Work to be completed >>
A faithful copy of the entries is required, with no images in it.

Supplied material section start

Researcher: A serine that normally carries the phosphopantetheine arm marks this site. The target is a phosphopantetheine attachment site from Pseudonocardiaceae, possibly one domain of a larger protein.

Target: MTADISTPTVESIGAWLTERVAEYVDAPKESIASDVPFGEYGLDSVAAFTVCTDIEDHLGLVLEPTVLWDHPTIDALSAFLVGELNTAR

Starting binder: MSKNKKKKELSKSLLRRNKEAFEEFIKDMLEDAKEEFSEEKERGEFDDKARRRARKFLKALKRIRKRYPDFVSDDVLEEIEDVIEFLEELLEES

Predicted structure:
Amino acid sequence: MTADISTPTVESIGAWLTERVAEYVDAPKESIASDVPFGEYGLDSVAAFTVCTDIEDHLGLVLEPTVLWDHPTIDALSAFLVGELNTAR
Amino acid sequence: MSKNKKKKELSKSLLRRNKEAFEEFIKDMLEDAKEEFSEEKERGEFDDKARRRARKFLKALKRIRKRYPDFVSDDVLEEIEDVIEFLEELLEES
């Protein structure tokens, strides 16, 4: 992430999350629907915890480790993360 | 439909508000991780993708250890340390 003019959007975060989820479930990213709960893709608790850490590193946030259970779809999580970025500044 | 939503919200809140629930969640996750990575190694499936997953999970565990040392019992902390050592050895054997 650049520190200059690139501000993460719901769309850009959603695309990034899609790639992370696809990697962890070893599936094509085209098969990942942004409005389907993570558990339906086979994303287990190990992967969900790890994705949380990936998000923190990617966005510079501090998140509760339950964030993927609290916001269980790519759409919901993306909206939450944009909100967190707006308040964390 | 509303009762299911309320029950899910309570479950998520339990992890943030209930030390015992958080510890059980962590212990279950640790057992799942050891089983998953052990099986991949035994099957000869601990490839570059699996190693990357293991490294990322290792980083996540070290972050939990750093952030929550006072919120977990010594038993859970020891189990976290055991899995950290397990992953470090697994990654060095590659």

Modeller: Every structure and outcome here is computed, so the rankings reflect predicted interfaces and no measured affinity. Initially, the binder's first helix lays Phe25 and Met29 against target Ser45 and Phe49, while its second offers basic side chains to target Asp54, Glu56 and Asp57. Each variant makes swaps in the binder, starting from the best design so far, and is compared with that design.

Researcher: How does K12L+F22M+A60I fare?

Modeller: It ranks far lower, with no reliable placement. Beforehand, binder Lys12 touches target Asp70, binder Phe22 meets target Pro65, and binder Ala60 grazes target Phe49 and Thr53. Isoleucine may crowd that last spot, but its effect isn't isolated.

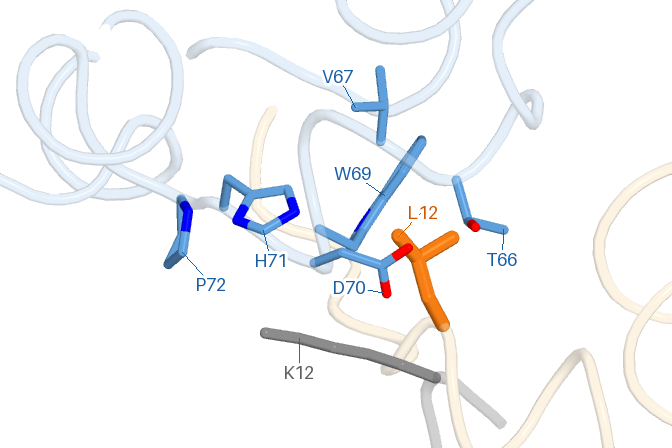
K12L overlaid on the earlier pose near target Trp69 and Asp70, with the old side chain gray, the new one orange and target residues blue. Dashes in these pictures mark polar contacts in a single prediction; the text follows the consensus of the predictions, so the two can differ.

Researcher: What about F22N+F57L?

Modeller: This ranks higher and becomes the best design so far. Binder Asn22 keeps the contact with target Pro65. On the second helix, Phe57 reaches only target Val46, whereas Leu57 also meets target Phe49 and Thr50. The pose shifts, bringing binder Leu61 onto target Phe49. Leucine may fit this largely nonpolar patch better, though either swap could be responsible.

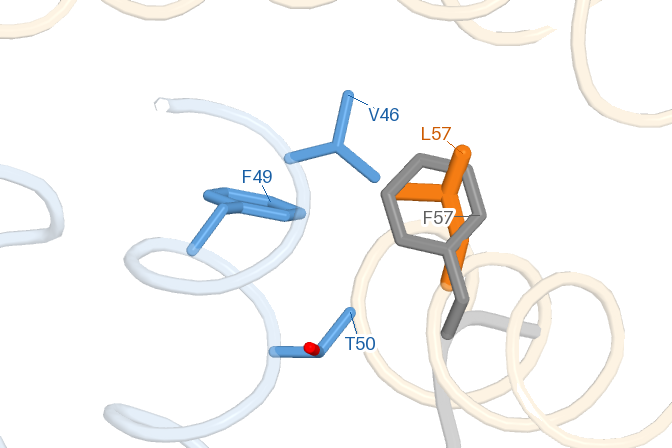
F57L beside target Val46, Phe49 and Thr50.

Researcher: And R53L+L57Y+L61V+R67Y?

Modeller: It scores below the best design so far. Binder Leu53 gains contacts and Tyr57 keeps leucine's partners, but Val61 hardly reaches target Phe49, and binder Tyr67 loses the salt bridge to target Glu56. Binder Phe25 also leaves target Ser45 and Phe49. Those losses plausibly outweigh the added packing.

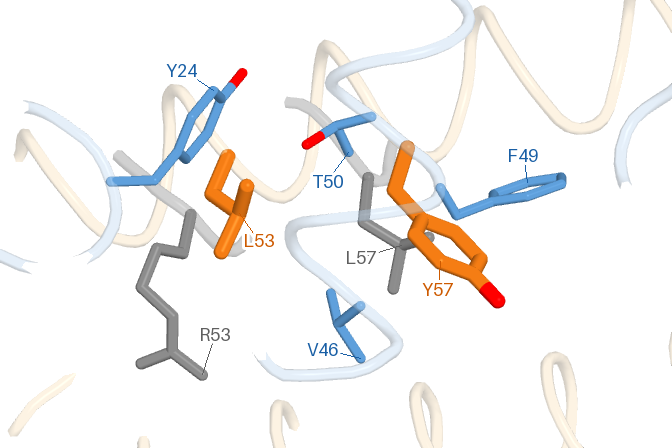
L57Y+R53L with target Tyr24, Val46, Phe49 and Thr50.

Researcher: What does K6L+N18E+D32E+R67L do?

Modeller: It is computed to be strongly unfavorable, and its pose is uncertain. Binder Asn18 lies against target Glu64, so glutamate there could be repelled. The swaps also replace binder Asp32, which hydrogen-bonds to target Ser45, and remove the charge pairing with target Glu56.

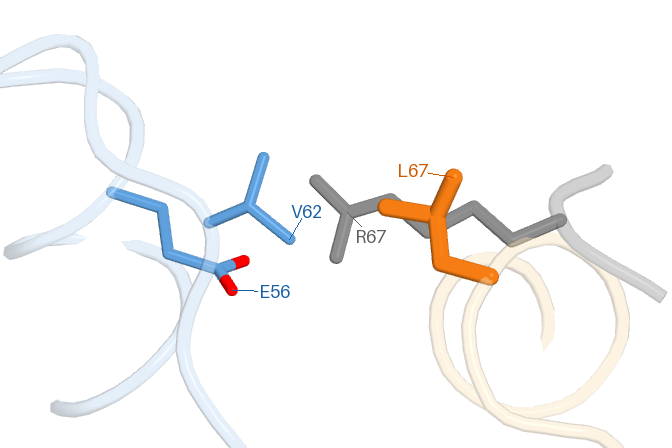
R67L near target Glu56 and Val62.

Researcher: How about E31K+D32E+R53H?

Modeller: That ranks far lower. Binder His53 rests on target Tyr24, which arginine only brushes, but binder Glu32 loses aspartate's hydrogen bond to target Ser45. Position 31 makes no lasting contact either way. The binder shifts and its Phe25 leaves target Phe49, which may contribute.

Supplied material section end

Output of the exercise >>
Researcher: A serine that normally carries the phosphopantetheine arm marks this site. The target is a phosphopantetheine attachment site from Pseudonocardiaceae, possibly one domain of a larger protein.

Target: MTADISTPTVESIGAWLTERVAEYVDAPKESIASDVPFGEYGLDSVAAFTVCTDIEDHLGLVLEPTVLWDHPTIDALSAFLVGELNTAR

Starting binder: MSKNKKKKELSKSLLRRNKEAFEEFIKDMLEDAKEEFSEEKERGEFDDKARRRARKFLKALKRIRKRYPDFVSDDVLEEIEDVIEFLEELLEES

Predicted structure:
Amino acid sequence: MTADISTPTVESIGAWLTERVAEYVDAPKESIASDVPFGEYGLDSVAAFTVCTDIEDHLGLVLEPTVLWDHPTIDALSAFLVGELNTAR
Amino acid sequence: MSKNKKKKELSKSLLRRNKEAFEEFIKDMLEDAKEEFSEEKERGEFDDKARRRARKFLKALKRIRKRYPDFVSDDVLEEIEDVIEFLEELLEES
């Protein structure tokens, strides 16, 4: 992430999350629907915890480790993360 | 439909508000991780993708250890340390 003019959007975060989820479930990213709960893709608790850490590193946030259970779809999580970025500044 | 939503919200809140629930969640996750990575190694499936997953999970565990040392019992902390050592050895054997 650049520190200059690139501000993460719901769309850009959603695309990034899609790639992370696809990697962890070893599936094509085209098969990942942004409005389907993570558990339906086979994303287990190990992967969900790890994705949380990936998000923190990617966005510079501090998140509760339950964030993927609290916001269980790519759409919901993306909206939450944009909100967190707006308040964390 | 509303009762299911309320029950899910309570479950998520339990992890943030209930030390015992958080510890059980962590212990279950640790057992799942050891089983998953052990099986991949035994099957000869601990490839570059699996190693990357293991490294990322290792980083996540070290972050939990750093952030929550006072919120977990010594038993859970020891189990976290055991899995950290397990992953470090697994990654060095590659």

Modeller: Every structure and outcome here is computed, so the rankings reflect predicted interfaces and no measured affinity. Initially, the binder's first helix lays Phe25 and Met29 against target Ser45 and Phe49, while its second offers basic side chains to target Asp54, Glu56 and Asp57. Each variant makes swaps in the binder, starting from the best design so far, and is compared with that design.

Researcher: How does K12L+F22M+A60I fare?

Modeller: It ranks far lower, with no reliable placement. Beforehand, binder Lys12 touches target Asp70, binder Phe22 meets target Pro65, and binder Ala60 grazes target Phe49 and Thr53. Isoleucine may crowd that last spot, but its effect isn't isolated.

K12L overlaid on the earlier pose near target Trp69 and Asp70, with the old side chain gray, the new one orange and target residues blue. Dashes in these pictures mark polar contacts in a single prediction; the text follows the consensus of the predictions, so the two can differ.

Researcher: What about F22N+F57L?

Modeller: This ranks higher and becomes the best design so far. Binder Asn22 keeps the contact with target Pro65. On the second helix, Phe57 reaches only target Val46, whereas Leu57 also meets target Phe49 and Thr50. The pose shifts, bringing binder Leu61 onto target Phe49. Leucine may fit this largely nonpolar patch better, though either swap could be responsible.

F57L beside target Val46, Phe49 and Thr50.

Researcher: And R53L+L57Y+L61V+R67Y?

Modeller: It scores below the best design so far. Binder Leu53 gains contacts and Tyr57 keeps leucine's partners, but Val61 hardly reaches target Phe49, and binder Tyr67 loses the salt bridge to target Glu56. Binder Phe25 also leaves target Ser45 and Phe49. Those losses plausibly outweigh the added packing.

L57Y+R53L with target Tyr24, Val46, Phe49 and Thr50.

Researcher: What does K6L+N18E+D32E+R67L do?

Modeller: It is computed to be strongly unfavorable, and its pose is uncertain. Binder Asn18 lies against target Glu64, so glutamate there could be repelled. The swaps also replace binder Asp32, which hydrogen-bonds to target Ser45, and remove the charge pairing with target Glu56.

R67L near target Glu56 and Val62.

Researcher: How about E31K+D32E+R53H?

Modeller: That ranks far lower. Binder His53 rests on target Tyr24, which arginine only brushes, but binder Glu32 loses aspartate's hydrogen bond to target Ser45. Position 31 makes no lasting contact either way. The binder shifts and its Phe25 leaves target Phe49, which may contribute.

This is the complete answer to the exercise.